Source data:
• • •
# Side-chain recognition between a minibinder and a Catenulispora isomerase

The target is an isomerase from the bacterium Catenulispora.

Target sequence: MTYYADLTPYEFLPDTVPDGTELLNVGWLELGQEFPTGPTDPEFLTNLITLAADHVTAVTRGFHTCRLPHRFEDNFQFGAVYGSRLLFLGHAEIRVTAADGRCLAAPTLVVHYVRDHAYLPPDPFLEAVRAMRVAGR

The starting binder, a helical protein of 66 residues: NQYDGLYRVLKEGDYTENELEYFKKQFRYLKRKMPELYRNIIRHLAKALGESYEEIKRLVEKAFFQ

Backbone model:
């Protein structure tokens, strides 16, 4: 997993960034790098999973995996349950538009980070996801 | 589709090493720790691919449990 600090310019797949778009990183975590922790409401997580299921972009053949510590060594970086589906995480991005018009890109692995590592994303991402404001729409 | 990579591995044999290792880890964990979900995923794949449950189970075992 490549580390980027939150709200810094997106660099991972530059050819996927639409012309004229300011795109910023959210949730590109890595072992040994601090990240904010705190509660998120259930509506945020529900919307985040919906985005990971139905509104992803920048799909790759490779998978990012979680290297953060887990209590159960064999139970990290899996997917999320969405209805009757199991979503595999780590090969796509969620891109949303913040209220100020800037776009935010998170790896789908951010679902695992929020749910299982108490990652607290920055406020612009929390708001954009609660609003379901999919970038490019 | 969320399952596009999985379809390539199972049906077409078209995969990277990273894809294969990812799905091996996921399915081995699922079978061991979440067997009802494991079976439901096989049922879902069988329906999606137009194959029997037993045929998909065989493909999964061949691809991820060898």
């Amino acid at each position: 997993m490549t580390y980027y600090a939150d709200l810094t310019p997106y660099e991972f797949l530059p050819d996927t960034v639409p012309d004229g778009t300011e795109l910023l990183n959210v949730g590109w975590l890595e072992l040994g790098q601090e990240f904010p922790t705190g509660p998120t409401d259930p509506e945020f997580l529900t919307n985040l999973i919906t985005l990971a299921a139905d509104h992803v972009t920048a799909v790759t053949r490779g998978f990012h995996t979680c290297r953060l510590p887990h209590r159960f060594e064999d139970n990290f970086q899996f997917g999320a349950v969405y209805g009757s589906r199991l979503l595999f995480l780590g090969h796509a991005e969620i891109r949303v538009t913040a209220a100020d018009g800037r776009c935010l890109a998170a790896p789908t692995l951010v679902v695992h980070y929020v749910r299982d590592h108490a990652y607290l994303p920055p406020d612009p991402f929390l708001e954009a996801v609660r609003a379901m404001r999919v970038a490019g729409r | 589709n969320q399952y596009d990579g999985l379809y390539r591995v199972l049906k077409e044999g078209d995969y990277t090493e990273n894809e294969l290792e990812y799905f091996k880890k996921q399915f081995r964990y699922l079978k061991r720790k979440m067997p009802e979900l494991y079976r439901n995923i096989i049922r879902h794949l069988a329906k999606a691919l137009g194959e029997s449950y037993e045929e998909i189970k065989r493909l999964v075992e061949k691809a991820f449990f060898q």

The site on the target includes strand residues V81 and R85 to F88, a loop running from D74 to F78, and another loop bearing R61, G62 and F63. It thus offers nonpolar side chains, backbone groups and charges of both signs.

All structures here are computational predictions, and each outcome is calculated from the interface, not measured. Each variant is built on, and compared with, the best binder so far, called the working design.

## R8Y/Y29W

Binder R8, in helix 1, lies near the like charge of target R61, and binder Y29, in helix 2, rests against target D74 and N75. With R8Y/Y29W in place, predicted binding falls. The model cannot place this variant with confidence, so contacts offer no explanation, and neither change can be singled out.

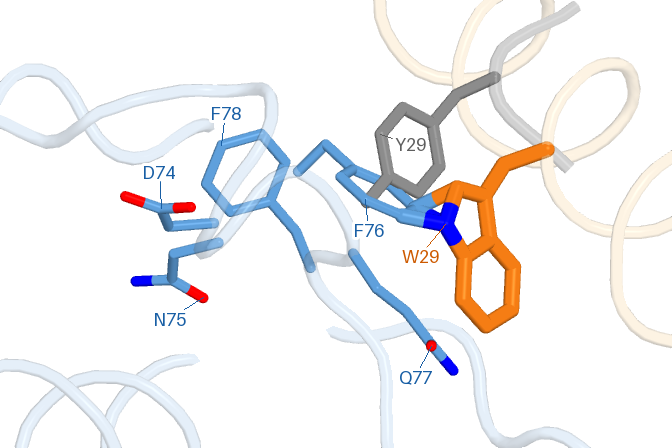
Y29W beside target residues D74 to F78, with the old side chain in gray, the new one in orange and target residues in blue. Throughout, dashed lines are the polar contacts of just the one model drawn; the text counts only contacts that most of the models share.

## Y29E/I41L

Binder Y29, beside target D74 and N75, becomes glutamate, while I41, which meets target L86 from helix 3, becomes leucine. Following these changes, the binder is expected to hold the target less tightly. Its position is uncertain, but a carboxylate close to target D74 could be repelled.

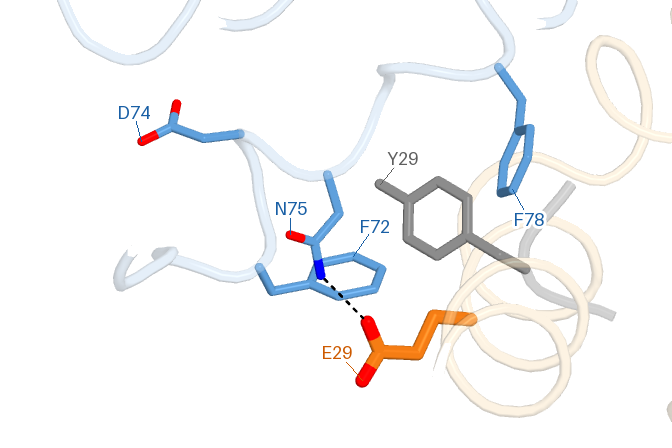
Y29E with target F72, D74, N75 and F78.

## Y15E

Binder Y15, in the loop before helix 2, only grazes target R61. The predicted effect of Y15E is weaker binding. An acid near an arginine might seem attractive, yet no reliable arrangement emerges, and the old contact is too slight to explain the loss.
• • •
What the exercise asks: Reproduce exactly, with no pictures, the lines above from the one holding "The site on" to the one holding "## Y29E/I41L", inclusive.

Exercise result:
The site on the target includes strand residues V81 and R85 to F88, a loop running from D74 to F78, and another loop bearing R61, G62 and F63. It thus offers nonpolar side chains, backbone groups and charges of both signs.

All structures here are computational predictions, and each outcome is calculated from the interface, not measured. Each variant is built on, and compared with, the best binder so far, called the working design.

## R8Y/Y29W

Binder R8, in helix 1, lies near the like charge of target R61, and binder Y29, in helix 2, rests against target D74 and N75. With R8Y/Y29W in place, predicted binding falls. The model cannot place this variant with confidence, so contacts offer no explanation, and neither change can be singled out.

Y29W beside target residues D74 to F78, with the old side chain in gray, the new one in orange and target residues in blue. Throughout, dashed lines are the polar contacts of just the one model drawn; the text counts only contacts that most of the models share.

## Y29E/I41L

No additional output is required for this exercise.